Yep. As for why:
- the material being raised and lowered must be very cheap (to be able to afford much of it)
- the material must be possible to automatically handle in arbitrary amounts
- the friction of raising / lowering the material must be low
- the handling should not require a slope of particular grade or a specific height
Trains fail the cheapness and arbitrary amount check, along with the slope grade check. Sand fails the friction check. Concrete blocks are close to failing the cheapness and arbitrary amount check. Cranes fail the specific height check for certain ranges of height.
Water… it also requires a certain slope grade, but the range is not narrow.
Ramin_HAL9001@lemmy.ml 9 months ago
There is only one other gravity storage system that I know of that isn’t hydro, but it isn’t really a storage system. It is the Forterra ropeway used by a quarry in the UK where buckets of minerals are sent down a rope line similar to a ski lift. Since the quarry is uphill from the processing area, the energy from the material traveling along the rope is used to pull up all the empty buckets.

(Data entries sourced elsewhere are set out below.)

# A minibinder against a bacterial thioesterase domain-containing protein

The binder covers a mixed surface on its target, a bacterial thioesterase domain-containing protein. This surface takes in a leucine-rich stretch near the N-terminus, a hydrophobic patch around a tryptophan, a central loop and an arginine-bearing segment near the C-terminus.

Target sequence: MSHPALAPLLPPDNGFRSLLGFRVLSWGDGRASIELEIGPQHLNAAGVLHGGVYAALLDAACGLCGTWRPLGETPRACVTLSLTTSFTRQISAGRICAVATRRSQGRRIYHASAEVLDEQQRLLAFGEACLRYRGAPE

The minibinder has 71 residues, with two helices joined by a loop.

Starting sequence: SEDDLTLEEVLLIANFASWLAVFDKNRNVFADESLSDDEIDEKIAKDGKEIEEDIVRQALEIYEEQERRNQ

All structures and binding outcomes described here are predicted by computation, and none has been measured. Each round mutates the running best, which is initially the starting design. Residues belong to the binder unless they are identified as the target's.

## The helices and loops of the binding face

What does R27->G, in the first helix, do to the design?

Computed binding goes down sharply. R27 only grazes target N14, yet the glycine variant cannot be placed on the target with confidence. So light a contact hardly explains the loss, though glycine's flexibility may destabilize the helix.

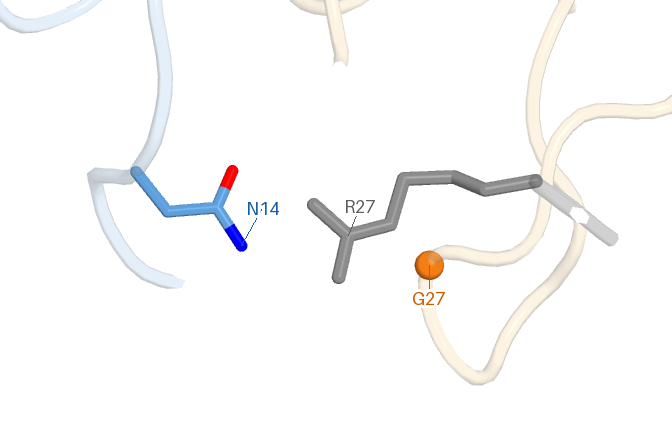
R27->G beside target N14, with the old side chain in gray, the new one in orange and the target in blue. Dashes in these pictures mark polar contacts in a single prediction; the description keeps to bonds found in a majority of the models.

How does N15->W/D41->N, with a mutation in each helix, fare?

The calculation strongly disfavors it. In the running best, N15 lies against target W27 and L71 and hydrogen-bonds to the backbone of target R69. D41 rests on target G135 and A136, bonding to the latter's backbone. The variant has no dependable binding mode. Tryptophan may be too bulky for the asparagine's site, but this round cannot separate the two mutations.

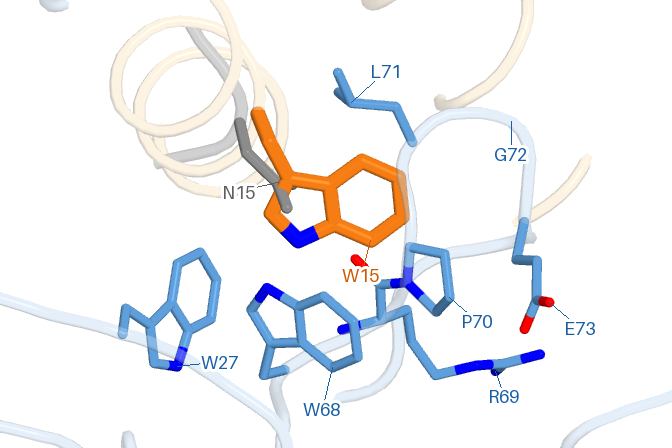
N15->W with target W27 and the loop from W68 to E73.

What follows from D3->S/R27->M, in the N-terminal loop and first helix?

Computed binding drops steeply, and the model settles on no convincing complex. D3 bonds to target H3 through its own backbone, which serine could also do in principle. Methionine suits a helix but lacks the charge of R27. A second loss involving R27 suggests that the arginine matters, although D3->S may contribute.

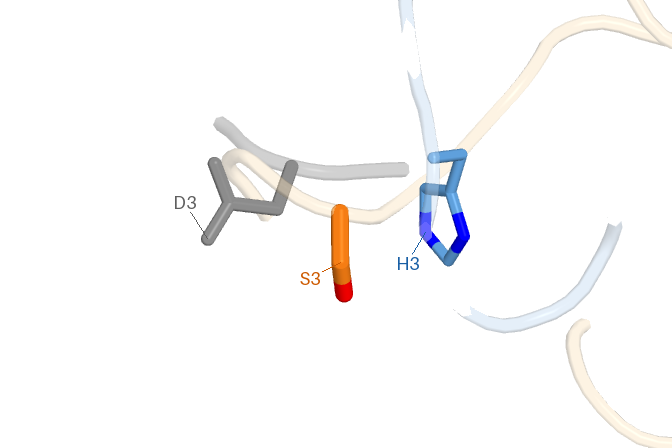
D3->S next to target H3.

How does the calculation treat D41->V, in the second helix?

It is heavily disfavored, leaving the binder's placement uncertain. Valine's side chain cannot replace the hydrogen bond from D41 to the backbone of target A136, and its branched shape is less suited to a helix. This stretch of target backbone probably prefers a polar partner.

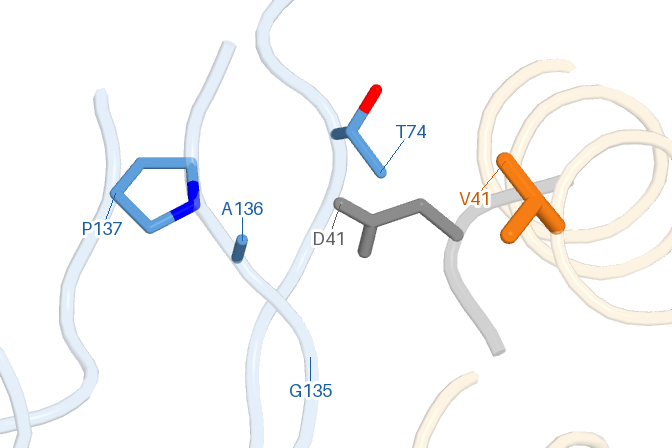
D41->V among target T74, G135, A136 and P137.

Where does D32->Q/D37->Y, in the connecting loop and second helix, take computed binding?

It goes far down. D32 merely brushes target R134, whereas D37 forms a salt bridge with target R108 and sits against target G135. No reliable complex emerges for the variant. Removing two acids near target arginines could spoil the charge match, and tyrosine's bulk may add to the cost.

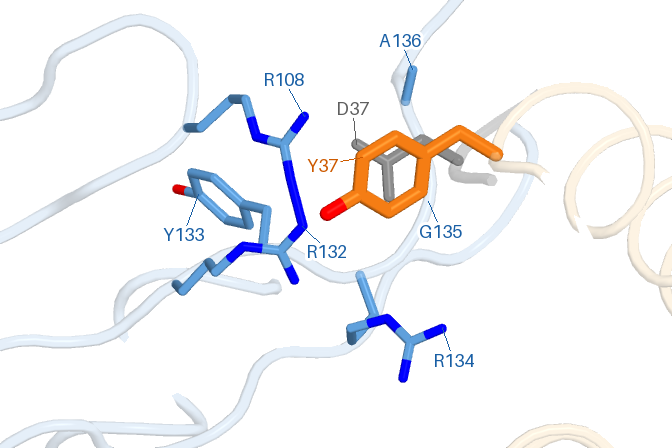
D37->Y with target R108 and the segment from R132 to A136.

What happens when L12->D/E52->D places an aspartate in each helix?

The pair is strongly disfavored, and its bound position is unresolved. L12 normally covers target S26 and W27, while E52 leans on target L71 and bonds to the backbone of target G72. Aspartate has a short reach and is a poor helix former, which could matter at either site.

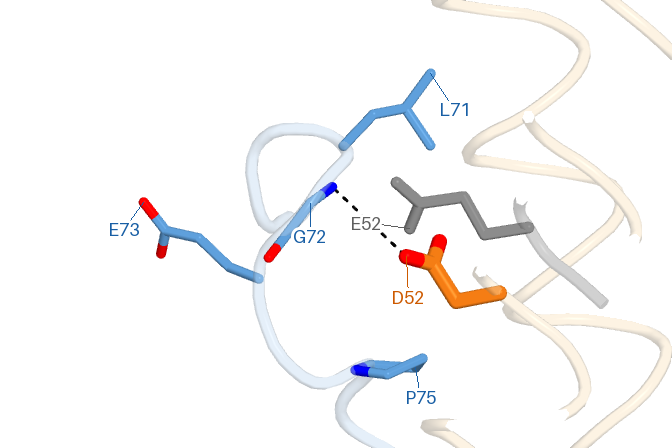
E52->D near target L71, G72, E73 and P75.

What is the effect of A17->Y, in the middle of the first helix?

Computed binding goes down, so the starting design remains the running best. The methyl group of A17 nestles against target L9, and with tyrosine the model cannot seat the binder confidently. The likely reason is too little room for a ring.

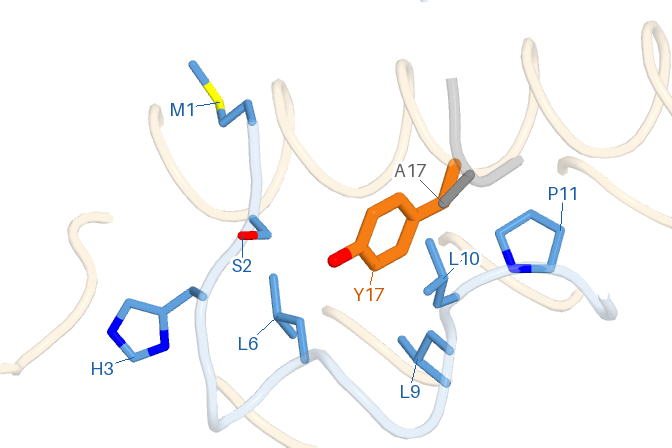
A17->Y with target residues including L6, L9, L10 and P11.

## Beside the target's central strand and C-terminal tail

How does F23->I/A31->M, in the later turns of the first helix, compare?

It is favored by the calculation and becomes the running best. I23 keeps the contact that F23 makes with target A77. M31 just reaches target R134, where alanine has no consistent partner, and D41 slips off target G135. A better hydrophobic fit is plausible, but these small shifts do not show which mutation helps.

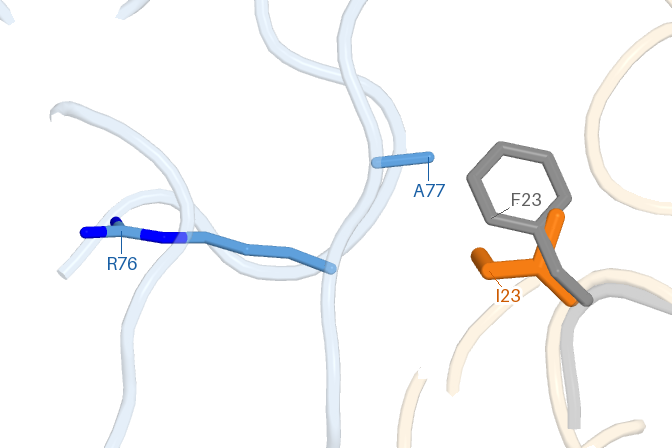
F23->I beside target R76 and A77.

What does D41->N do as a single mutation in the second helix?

Tom Scott did a YouTube video on it: www.youtube.com/watch?v=6RiYXI1Tfu4
I don’t know why they didn’t just put the mineral processing area closer to the quarry, maybe it moved over time?
But anyway this is the only example of a viable gravity stored energy system that I know of that is not pumped hydro.

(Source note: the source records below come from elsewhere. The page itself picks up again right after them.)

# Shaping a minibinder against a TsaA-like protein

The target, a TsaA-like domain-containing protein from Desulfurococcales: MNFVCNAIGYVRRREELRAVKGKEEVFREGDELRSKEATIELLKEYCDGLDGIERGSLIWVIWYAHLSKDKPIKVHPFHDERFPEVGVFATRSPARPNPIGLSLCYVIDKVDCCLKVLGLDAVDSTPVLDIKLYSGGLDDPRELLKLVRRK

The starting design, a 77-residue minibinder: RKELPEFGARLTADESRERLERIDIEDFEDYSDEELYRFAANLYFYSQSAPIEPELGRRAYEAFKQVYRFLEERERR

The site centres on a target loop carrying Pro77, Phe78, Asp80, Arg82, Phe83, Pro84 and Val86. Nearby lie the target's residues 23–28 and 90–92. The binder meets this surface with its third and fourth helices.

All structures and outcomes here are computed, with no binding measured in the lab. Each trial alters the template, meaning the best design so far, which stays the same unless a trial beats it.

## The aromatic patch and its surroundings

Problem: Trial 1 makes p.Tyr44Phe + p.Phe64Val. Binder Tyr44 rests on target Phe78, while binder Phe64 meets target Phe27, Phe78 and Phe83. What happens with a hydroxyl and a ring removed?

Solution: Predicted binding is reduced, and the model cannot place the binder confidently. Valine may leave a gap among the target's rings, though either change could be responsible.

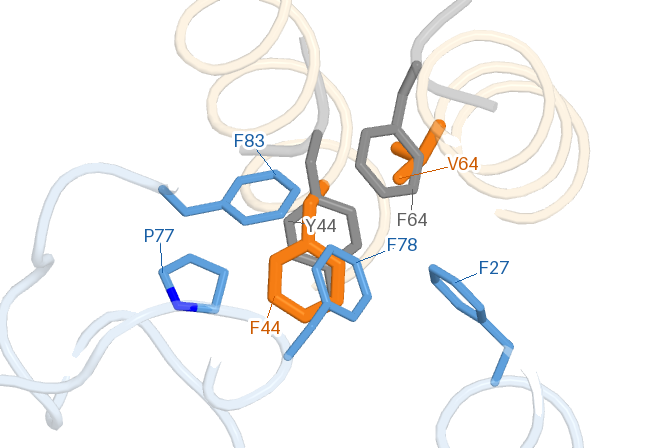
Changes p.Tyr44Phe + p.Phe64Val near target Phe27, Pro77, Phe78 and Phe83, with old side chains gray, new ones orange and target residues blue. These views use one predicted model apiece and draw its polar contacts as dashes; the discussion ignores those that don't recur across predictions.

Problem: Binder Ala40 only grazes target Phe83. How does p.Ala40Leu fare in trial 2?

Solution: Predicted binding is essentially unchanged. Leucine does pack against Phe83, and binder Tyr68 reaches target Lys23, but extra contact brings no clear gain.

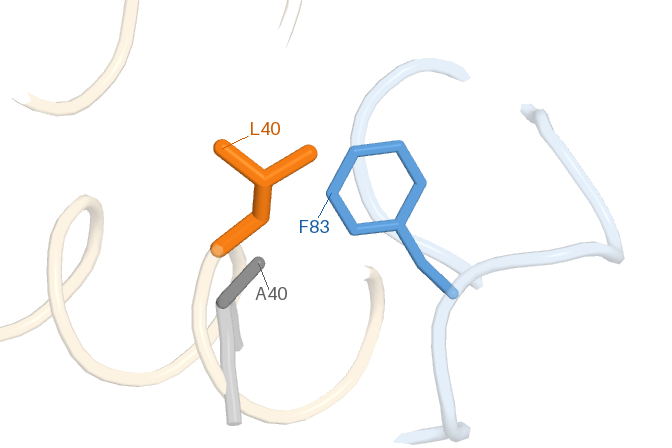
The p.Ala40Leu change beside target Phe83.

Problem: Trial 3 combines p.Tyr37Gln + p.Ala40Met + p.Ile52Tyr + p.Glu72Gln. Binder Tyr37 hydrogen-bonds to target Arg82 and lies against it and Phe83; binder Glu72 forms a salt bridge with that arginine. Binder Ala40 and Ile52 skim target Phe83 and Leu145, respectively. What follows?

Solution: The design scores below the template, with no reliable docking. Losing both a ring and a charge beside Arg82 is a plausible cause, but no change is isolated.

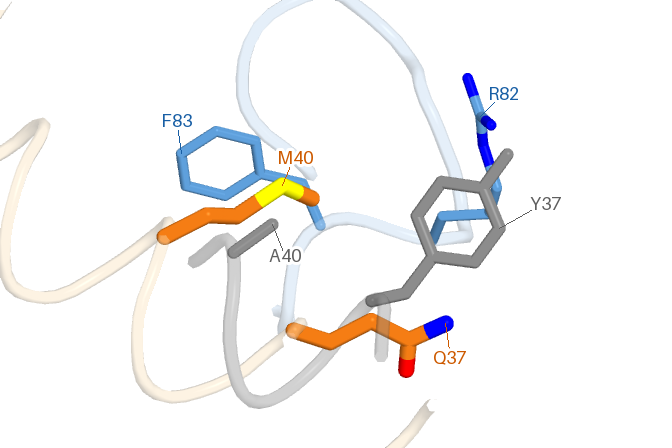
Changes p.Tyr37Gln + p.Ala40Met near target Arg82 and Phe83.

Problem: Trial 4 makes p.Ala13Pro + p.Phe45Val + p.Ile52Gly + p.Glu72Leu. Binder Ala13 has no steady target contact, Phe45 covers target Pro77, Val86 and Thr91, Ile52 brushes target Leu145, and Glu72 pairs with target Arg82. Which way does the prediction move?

holycrap@lemm.ee 9 months ago
Here’s a dump truck at a mine that charges the battery via regenerative braking when hauling the material down the hill then uses that energy to drive the empty truck back to the top for the next load. Same idea.
Ramin_HAL9001@lemmy.ml 9 months ago
Cool, I hadn’t thought of that. Thanks!
Ross_audio@lemmy.world 9 months ago
Interestingly we’ve been through this energy storage journey with clocks before.
You can see old clocks which are gravity powered instead of energy stored in a spring.
Basically we’ve already learnt that unless we’re using hydro, a massive amount of springs may be more useful than gravity. Especially given the space requirements of gravity powered systems
So springs?
What do clocks end up using today? Batteries.
Some with built in solar to charge their battery.
Battery storage is going to win out everywhere the environment isn’t already ideal for a gravity system.
egonallanon@lemm.ee 9 months ago
There are places and use cases where batteries aren’t a great idea for energy storage and there are environmental concerns. I’m interested to see how mechanical flywheels progress for energy storage as while they lack the density and have higher upfront costs they have much lower maintenance costs and longer serve life.
hallettj@beehaw.org 9 months ago
That’s pretty neat! But it seems to me it’s not storage because they’re not putting energy in to get out later. It’s more like mining naturally-occurring potential energy from the Earth’s crust. Probably that potential energy formed millions of years ago when tectonic plate activity pushed the rock up to its present elevation. So - it’s geothermal energy with extra steps.